The short form is a tuple [a, b, lang]
:
-
a
is a regular expression string, b
is a regular expression replacement string.
-
lang
is an optional specifier of the language to which the rule is restricted, such as en
or de
.
-
Only lowercase letters are used in a
and b
. Uppercase and mixed-case will be handled automatically.
-
The rules will be applied in the order of their length (excluding bracketed parts), starting with the longest rule. It may sometimes be appropriate to give higher priority to certain rules. In this case, underscores _
can be inserted at one's convenience. They will increase the length for the priority sorting and will be ignored afterwards.
-
The tuples are grouped into array fields. All tuples of one field will always be applied together. That means: Either none of them will be applied or all of them will be applied.
Long form
The long form will be generated automatically from the short form by running npm run preprocess
.
The long form is a pair [a, b]
where alphabetify
will apply text.replace(new RegExp(a, 'g'), b)
to the input text for each pair, in the order of their appearance:
-
The pairs are organized in lists, where each element contains all the rules that apply at a transliteration level.
E. g.: There is a text of 100 words. There are 5 (short-form) transliteration rule groups.
-
For the first 20 words, the first element of the (long-form) list will be applied. It contains simply the rules from the first (short-form) rule group.
-
For the next 20 words, the second element of the (long-form) list will be applied. It contains both the rules from the first and the second rule group, in the correct order of their priority.
-
For words 41-60, the third element of the (long-form) list will be applied. It contains rules from the first, second, and third (short-form) rule group.
-
Etc. pp. The crucial point is that at each step where an additional rule group is used, the rules have to be sorted again.
-
There is a separate folder for each source language in the alphabets/build
folder.
Note on transliteration
-
The aim of the transliteration is not to achieve phonetic equivalence, but rather to establish a simple set of one-to-one (or a-few-to-one) character matchings: I believe this is the easiest way for the reader to spot patterns and to memorize the new alphabet.
-
However, when there are script-specific concepts which could not be expressed by such simple non-phonetic matchings, phonetics may be taken into account.

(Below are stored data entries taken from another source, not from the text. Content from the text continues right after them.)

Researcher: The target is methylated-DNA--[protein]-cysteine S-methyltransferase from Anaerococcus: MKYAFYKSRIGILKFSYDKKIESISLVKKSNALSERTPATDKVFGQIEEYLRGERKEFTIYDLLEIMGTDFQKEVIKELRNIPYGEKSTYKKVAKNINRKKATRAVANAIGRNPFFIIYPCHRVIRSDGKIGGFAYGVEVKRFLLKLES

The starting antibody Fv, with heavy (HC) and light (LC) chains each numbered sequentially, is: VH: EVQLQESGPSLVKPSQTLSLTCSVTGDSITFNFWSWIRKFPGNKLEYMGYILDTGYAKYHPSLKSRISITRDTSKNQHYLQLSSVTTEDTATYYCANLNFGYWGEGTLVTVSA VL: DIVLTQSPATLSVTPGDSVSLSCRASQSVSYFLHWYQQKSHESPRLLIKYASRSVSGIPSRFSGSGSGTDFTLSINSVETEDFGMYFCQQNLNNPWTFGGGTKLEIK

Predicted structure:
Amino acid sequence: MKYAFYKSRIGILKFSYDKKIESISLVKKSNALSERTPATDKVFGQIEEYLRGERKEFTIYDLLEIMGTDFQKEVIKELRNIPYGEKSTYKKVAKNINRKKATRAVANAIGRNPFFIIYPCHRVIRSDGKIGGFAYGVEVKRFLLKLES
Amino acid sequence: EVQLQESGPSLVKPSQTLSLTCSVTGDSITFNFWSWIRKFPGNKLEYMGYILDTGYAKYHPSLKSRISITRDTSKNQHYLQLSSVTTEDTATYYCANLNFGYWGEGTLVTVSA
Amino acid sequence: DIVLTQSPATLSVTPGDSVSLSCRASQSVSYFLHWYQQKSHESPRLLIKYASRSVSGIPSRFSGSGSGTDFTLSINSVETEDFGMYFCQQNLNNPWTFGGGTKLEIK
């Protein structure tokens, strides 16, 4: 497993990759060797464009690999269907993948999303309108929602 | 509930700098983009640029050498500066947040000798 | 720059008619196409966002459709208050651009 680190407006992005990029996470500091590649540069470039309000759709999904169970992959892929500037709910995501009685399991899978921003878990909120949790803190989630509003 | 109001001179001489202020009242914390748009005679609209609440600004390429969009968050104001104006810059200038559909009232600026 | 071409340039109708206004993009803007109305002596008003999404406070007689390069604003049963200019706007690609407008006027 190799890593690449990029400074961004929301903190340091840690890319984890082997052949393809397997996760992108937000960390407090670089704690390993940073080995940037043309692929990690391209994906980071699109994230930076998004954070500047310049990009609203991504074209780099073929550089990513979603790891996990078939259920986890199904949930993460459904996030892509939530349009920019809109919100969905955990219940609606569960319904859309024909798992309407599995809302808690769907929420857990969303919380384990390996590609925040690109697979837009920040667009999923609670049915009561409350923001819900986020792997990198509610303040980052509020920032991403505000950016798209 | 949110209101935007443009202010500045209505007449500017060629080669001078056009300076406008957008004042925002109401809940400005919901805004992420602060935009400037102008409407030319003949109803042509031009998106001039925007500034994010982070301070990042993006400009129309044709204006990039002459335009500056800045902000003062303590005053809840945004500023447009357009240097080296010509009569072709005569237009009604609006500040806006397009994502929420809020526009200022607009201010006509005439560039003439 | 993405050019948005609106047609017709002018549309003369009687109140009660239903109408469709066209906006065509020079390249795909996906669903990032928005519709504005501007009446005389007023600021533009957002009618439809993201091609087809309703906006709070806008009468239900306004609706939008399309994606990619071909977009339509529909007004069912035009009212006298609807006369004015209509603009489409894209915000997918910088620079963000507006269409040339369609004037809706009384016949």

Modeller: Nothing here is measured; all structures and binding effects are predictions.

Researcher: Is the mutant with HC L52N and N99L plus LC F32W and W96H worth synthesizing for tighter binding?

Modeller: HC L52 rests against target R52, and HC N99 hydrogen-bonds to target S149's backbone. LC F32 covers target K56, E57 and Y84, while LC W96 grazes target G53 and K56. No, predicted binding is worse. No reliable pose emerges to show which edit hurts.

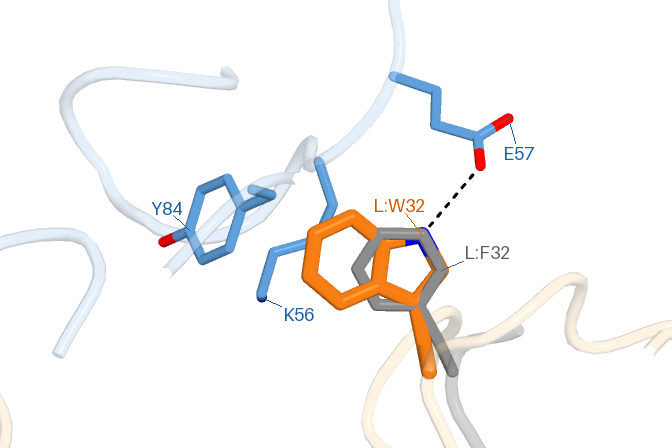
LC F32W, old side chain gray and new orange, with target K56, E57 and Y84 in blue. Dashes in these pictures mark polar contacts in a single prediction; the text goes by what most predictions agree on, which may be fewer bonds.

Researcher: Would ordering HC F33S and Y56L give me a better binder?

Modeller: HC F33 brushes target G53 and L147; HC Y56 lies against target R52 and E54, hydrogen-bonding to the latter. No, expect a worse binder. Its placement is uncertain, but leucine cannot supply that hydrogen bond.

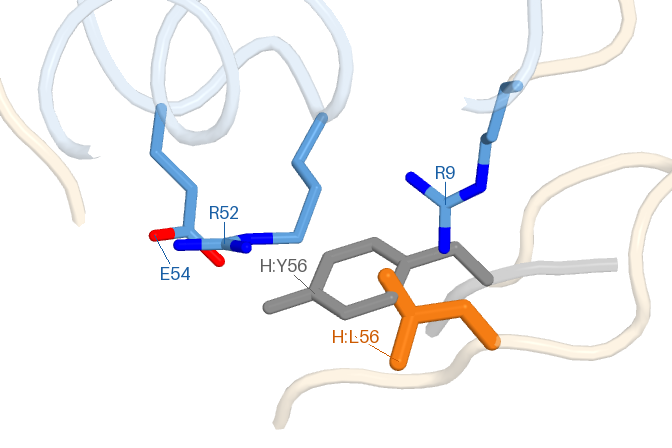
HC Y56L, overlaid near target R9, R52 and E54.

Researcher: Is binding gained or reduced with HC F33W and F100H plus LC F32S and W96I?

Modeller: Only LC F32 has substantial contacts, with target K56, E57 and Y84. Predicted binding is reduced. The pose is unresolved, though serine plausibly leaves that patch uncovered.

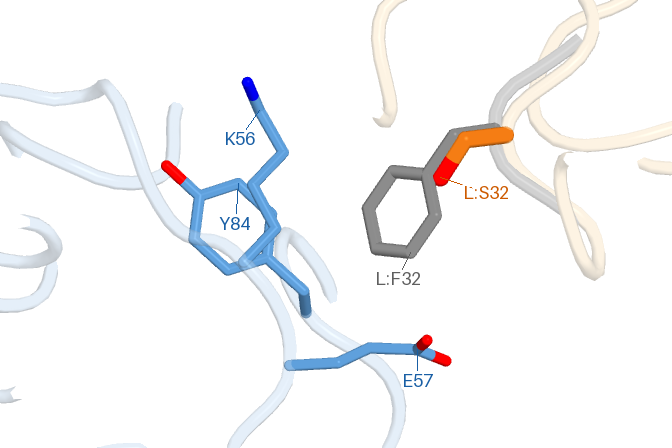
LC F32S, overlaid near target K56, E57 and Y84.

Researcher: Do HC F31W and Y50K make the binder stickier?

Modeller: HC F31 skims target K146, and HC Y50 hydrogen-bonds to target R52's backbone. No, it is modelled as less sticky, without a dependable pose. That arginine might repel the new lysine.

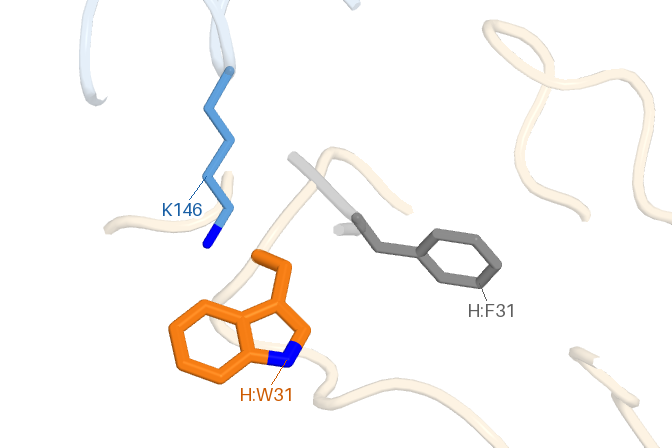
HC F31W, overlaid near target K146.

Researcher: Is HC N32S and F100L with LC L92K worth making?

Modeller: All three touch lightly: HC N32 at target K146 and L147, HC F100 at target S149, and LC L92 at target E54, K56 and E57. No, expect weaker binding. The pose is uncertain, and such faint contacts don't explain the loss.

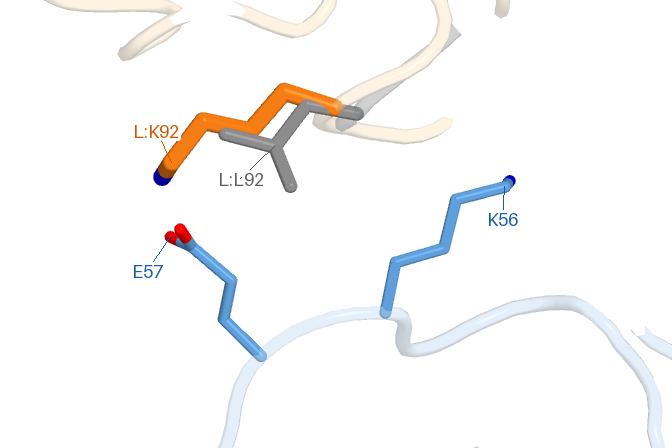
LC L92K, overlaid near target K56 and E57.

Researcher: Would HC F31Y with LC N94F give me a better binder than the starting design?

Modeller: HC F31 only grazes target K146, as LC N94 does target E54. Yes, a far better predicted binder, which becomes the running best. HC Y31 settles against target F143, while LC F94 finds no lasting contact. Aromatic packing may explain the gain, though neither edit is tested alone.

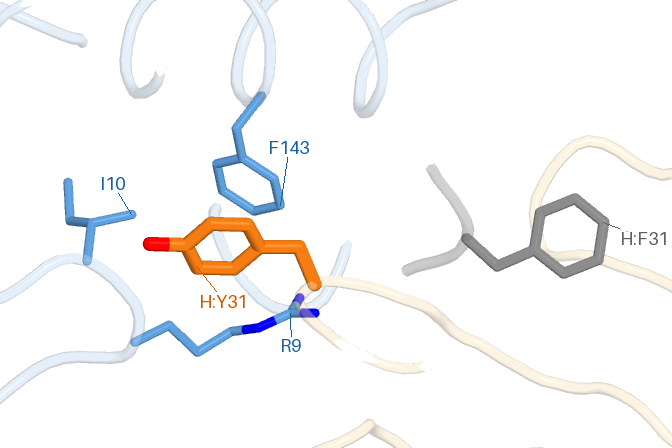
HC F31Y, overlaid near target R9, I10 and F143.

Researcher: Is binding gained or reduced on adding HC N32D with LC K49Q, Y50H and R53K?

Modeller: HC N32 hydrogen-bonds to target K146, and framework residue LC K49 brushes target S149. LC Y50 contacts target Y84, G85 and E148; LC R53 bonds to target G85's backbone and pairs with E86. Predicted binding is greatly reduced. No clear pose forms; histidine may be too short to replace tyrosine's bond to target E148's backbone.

E. g.: the ancient greek Omega would probably be omitted in a simple non-phonetic matching, and the English O would be matched with Omikron. But the reader also wants to learn the letter Omega. A replacement rule set which distinguishes Omikron from Omega must take phonetics into account.
Deriving phonetics from written input text works to different degrees for different input languages. While in some rough rules can be established for German, there often appear to be almost no rules for English. That is sad.
-
It is aimed to achieve a balance between keeping the rule set small, and introducing special phonetics-related concepts in a sufficiently accurate way.